As an initial matter, the Complaint contains accusations of criminal acts, corruption, bribery, and case fixing, paired with malicious language, derogatory slurs, and charged phrases like: "Muslim terrorist," "judicial thug," "judicial felon," "imbecile, ignorant, clueless crook," "ignorant fool," "crook scorpion lawyer," "perverted sadist defendant," "judicial clown," "mad hyena," "clueless pathetic creature," and "maniacal, out of control psychopath." Simply put, the language in the Complaint is inappropriate and will not be tolerated in this Court.
Aside from the fact that the Complaint contains outlandish, disrespectful, and intimidating allegations and language, it is clear to this Court that the real plaintiff standing behind "Robe Probe" and "John Doe" is Roger Shekar, a restricted filer in the Seventh Circuit {[a]lso known as Raj Shekar or Garan Shekar}.
First, on page eight of the Complaint, despite Shekar's best efforts to conceal his identity, he exposes himself as "Mr. Shekar." Throughout the Complaint, John Doe is the pseudonym used for the plaintiff in the underlying state court action. Specifically, John Doe describes himself as an individual who listed his home for sale by owner. The Complaint contains an excerpt from the underlying state court complaint, which reveals the plaintiff in that action stating, "Plaintiff Mr. Shekar listed his home for 'Sales [sic] by Owner' with a 'flat fee listing broker.'" Obviously, John Doe is Roger Shekar.

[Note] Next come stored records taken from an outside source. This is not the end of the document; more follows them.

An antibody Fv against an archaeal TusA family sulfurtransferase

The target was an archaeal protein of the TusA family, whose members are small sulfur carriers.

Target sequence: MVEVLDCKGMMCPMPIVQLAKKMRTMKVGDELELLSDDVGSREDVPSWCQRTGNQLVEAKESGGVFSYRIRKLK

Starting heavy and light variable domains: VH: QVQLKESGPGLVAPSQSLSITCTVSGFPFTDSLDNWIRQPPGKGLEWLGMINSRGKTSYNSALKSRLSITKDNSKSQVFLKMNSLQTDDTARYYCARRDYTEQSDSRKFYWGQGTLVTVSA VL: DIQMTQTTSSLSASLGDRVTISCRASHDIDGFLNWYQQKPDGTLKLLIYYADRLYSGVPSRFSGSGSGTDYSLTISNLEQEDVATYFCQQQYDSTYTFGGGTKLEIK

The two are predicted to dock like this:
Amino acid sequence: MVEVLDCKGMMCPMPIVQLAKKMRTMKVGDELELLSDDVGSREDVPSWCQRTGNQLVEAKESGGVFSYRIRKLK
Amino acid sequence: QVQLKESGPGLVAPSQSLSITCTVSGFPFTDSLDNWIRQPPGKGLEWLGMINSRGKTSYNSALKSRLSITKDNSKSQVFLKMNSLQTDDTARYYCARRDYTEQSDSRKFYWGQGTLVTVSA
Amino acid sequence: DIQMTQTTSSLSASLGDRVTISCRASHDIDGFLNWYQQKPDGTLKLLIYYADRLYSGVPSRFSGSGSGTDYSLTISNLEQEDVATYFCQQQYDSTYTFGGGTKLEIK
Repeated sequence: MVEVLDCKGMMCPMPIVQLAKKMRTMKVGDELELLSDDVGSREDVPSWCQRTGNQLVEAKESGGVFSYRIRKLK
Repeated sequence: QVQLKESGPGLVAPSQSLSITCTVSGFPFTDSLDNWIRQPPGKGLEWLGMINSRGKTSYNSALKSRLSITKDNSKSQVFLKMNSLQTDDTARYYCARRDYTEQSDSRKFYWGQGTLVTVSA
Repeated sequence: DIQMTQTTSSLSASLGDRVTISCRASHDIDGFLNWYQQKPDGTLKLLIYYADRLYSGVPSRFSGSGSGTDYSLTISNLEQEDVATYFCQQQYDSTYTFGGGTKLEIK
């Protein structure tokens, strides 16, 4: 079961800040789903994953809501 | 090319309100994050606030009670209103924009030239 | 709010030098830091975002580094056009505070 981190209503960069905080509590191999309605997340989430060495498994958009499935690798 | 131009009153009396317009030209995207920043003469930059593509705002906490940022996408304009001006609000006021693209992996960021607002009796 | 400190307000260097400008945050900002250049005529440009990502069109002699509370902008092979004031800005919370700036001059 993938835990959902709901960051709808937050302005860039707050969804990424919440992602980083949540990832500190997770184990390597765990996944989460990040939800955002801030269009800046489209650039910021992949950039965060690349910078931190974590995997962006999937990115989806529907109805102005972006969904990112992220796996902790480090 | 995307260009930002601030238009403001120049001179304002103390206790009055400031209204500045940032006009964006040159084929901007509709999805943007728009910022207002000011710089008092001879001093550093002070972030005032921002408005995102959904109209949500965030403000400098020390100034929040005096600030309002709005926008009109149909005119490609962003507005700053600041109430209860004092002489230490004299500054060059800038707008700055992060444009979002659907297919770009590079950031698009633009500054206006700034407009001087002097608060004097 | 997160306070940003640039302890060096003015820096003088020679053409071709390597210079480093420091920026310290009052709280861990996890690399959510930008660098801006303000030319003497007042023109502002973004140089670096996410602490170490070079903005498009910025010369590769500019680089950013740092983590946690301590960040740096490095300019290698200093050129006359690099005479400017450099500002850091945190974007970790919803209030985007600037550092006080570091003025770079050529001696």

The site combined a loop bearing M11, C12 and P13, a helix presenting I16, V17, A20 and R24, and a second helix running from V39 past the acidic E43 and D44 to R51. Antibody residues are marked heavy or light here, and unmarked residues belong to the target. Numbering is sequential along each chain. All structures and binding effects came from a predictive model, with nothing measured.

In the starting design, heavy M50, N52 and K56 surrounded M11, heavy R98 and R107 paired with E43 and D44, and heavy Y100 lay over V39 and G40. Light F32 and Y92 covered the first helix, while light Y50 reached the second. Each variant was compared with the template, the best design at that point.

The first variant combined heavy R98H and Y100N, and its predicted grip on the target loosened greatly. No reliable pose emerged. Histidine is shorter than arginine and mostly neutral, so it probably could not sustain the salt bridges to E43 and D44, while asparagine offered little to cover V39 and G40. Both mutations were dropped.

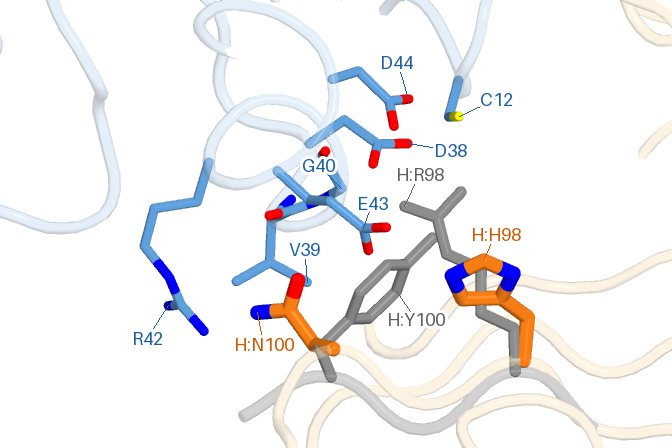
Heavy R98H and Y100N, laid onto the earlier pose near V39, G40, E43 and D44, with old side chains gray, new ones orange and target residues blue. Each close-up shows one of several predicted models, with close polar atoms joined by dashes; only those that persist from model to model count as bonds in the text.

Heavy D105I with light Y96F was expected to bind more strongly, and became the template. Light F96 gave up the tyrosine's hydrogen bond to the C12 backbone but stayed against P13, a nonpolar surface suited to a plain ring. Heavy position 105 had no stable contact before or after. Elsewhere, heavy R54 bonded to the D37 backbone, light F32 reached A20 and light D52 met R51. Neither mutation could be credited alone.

To further assure itself of the true identity of John Doe and Robe Probe, the Court dug a little deeper. Two filings in this case list Robe Probe as "c/o Justice Clinic" with different addresses in Schaumburg, Illinois. One such address is "950 Plum 681085, Schaumburg, Illinois 60168." The Court found a docket from the Illinois Commerce Commission ("ICC") in case number 19-0863, Roger Shekar v. Commonwealth Edison Company, linking this address and the Justice Clinic to Roger Shekar. The service list in the e-Docket for this ICC case names Roger Shekar as the Petitioner and Party of Record at the address: Justice Clinic, PO Box 681085, 950 Plum Grove, Schaumburg, IL 60168-1085. The Court takes judicial notice of this docket.
Shekar's pleading directly violates his filing ban. Given his history of submitting frivolous filings and failing to pay his fees and sanctions, the Seventh Circuit has imposed filing restrictions upon Shekar. The latest of which announces:
Unless and until Shekar pays all outstanding filing fees and sanctions, the clerks of all federal courts in this circuit are directed to return unfiled any papers submitted either directly or indirectly by him or on his behalf. In accordance with our decision in Mack, exceptions to this filing bar are made for criminal cases and for applications for writs of habeas corpus. This order will be lifted immediately once Shekar makes full payment. If Shekar, despite his best efforts, is unable to pay in full all outstanding sanctions and filing fees, no earlier than two years from the date of this order he is authorized to submit to this court a motion to modify or rescind this order.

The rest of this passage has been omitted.